The most obvious of these is gun control and the expiration of the assault weapons ban. Also promoted is the impoverished state of mental health care in the United States and the difficulty inherent in obtaining (if not requiring) treatment for those who are dangerously mentally ill. All of this discussion is occurring over and around the din of the so-called “fiscal cliff” with it’s arguments about tax rates for the wealthy and expenditures on health care and other sustenance programs.
Talk, talk, talk. It goes on ad nauseam. It is irrelevant.
What will change as the result of Newtown? Absolutely nothing. Why? Because we are not even close to addressing something far more fundamental.
No matter what machinations we attempt to avoid this fundamental truth, we are all interconnected. America has a pathological relationship to interconnectedness. We have fallen victim to the lie of hyper-individuality and it is making us suffer. Ironically, the more we suffer, the more we snuggle into the cocoon of this make-believe land and the cycle begins again.
Anyone who knows me understands that I have immense respect for the strengths of an individualist world view. If Americans were not afforded individual rights and fundamental self-determination, I would not be free to be a Buddhist.
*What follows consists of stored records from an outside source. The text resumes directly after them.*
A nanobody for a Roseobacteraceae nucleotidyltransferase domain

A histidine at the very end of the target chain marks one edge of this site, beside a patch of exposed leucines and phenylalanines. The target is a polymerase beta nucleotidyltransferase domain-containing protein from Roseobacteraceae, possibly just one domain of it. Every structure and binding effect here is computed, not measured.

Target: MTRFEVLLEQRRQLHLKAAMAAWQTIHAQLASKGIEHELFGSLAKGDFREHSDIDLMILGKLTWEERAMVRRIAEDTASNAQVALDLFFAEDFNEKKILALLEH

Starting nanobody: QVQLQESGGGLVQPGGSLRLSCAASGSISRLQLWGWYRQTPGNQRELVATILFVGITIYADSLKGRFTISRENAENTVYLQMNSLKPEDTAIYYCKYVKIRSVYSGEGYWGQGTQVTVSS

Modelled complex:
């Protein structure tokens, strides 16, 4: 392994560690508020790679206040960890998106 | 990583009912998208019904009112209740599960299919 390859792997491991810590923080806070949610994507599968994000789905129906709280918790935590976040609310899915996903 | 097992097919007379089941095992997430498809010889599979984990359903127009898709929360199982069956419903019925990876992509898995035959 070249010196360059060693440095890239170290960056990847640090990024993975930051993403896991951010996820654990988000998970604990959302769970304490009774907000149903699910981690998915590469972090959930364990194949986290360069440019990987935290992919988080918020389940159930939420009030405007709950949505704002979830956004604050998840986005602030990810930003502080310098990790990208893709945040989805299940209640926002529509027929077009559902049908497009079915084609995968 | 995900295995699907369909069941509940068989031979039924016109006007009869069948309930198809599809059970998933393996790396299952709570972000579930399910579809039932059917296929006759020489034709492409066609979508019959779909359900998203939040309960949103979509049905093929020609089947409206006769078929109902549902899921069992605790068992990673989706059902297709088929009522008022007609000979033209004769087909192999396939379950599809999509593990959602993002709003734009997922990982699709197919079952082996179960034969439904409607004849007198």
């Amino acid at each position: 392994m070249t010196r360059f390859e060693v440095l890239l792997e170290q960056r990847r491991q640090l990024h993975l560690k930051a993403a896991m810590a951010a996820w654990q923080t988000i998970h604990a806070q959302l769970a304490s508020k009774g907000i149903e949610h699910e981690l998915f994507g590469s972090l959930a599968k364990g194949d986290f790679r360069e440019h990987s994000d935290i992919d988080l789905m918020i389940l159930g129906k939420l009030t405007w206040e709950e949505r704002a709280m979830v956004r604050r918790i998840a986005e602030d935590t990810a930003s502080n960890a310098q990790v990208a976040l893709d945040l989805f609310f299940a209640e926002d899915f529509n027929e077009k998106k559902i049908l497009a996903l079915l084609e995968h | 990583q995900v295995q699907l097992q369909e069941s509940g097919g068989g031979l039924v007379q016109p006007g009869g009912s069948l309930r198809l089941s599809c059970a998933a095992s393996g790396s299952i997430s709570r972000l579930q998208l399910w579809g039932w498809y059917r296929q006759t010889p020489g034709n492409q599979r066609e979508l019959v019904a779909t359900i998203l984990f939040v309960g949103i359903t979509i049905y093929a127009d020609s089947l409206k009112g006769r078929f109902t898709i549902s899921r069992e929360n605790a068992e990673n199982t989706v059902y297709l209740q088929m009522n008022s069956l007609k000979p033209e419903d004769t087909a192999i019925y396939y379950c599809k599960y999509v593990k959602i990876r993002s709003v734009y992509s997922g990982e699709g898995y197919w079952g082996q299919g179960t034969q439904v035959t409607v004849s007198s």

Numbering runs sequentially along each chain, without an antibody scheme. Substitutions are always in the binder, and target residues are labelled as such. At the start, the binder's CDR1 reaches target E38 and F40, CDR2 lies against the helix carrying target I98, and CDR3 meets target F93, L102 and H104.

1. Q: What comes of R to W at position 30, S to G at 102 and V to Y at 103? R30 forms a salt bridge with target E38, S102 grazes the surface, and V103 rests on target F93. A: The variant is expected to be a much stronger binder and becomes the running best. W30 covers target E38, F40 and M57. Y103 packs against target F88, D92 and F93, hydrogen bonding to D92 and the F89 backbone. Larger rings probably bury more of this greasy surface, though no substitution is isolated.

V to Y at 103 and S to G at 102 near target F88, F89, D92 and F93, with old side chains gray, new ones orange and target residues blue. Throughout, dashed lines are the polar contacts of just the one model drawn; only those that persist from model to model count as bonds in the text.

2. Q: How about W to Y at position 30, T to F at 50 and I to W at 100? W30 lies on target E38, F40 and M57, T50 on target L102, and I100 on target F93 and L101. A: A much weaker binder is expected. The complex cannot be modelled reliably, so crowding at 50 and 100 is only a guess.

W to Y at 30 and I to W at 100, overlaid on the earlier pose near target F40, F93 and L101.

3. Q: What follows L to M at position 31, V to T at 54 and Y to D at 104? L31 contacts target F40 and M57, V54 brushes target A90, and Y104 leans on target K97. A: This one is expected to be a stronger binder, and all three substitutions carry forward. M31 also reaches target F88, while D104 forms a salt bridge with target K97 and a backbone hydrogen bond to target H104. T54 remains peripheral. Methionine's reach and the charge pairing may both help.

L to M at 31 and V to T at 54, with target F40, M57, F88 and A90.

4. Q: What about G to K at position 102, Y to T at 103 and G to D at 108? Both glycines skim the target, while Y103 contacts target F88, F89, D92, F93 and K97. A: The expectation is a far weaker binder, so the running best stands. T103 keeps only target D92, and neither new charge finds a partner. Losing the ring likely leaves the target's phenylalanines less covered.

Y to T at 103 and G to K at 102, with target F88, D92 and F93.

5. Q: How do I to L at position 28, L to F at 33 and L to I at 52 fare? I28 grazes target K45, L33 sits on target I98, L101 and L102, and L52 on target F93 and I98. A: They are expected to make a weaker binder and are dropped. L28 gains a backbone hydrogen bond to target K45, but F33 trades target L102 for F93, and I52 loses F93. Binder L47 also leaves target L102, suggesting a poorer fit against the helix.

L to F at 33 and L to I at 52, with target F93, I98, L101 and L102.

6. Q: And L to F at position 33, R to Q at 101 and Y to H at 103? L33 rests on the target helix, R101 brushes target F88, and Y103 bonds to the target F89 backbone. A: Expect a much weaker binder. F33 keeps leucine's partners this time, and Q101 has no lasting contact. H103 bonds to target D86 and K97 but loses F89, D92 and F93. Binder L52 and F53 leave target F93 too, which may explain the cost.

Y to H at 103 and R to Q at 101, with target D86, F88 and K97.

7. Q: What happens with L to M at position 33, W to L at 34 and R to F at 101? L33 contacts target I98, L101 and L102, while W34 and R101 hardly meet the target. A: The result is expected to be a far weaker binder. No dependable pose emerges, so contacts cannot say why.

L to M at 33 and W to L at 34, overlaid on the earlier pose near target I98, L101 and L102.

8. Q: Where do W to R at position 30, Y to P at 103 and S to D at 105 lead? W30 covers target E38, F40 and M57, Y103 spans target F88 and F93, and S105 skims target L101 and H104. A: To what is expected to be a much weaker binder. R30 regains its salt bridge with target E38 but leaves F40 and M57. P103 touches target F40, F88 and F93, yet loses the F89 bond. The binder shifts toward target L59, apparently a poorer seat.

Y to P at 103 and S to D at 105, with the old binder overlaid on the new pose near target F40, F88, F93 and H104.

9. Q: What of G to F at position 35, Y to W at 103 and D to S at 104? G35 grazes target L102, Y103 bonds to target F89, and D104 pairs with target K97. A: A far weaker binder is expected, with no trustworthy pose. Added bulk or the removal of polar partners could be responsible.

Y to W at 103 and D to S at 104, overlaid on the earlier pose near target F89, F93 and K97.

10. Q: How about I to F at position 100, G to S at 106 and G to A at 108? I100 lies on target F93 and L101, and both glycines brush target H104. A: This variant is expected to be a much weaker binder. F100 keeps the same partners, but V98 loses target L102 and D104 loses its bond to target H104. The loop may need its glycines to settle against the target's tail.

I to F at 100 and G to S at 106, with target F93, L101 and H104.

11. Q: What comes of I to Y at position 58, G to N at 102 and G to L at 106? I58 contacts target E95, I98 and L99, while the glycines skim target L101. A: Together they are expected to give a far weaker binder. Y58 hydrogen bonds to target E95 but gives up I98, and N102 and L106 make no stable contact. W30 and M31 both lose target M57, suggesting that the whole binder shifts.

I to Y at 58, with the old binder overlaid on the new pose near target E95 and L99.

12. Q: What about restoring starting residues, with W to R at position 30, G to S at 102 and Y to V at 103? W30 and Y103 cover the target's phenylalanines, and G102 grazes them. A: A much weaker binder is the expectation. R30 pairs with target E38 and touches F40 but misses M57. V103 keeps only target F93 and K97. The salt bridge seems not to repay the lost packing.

If I were in China, for more reasons than one I would likely have been sent off to one of the “reeducation” work camps referenced last week in the New York Times. If that were the type of individual liberty we were talking about I’d be all for it.
Unfortunately, this is not the case. We have moved from a society that promoted individual liberty as a way to reduce unfairness and intolerance to a society which the primary concern is “I want what I want and forget everyone else.” Forget society, forget my family, forget my neighbors, if it gets in the way of what I want. That is what we have become. It breaks my heart every day beginning long before Newtown.
Until Americans experience a cultural shift in which value is assigned to our well-being as a group, not just of self, we will continue to spin our wheels when it comes to addressing some of our most crucial conundrums. Unless we are willing to put some parameters around the lawlessness of unrestrained individualism, we will be nothing more than a country of I’ll-get-mine-and-you’ll-get-whateva’.
There will never be rational discussion about an assault weapons ban outside of the context of understanding that our safety as a group outweighs the desire for certain individuals to own military-grade weapons. We can never progress in terms of care for the mentally ill until we acknowledge that societies’ right to not incur the consequences of untreated severe mental illness at times outweighs an individual’s right to refuse treatment. We can never internalize that the wealthy are so largely because of a group effort on their part with their employees and society (or from their parents) rather than their own private brilliance and therefore their worth is not so precious. It’s not just that policy can’t change. We can’t even talk about it. We can’t even imagine it.
The force of our cultural myopia in this regard will ultimately leave the events of Newtown as just another missed opportunity in a long list of missed opportunities that will be forgotten in the next news cycle. If this kind of change were easier, I guess we’d have many more Buddhas in the world. For now, we’ll have to work on it one Bodhisattva at a time.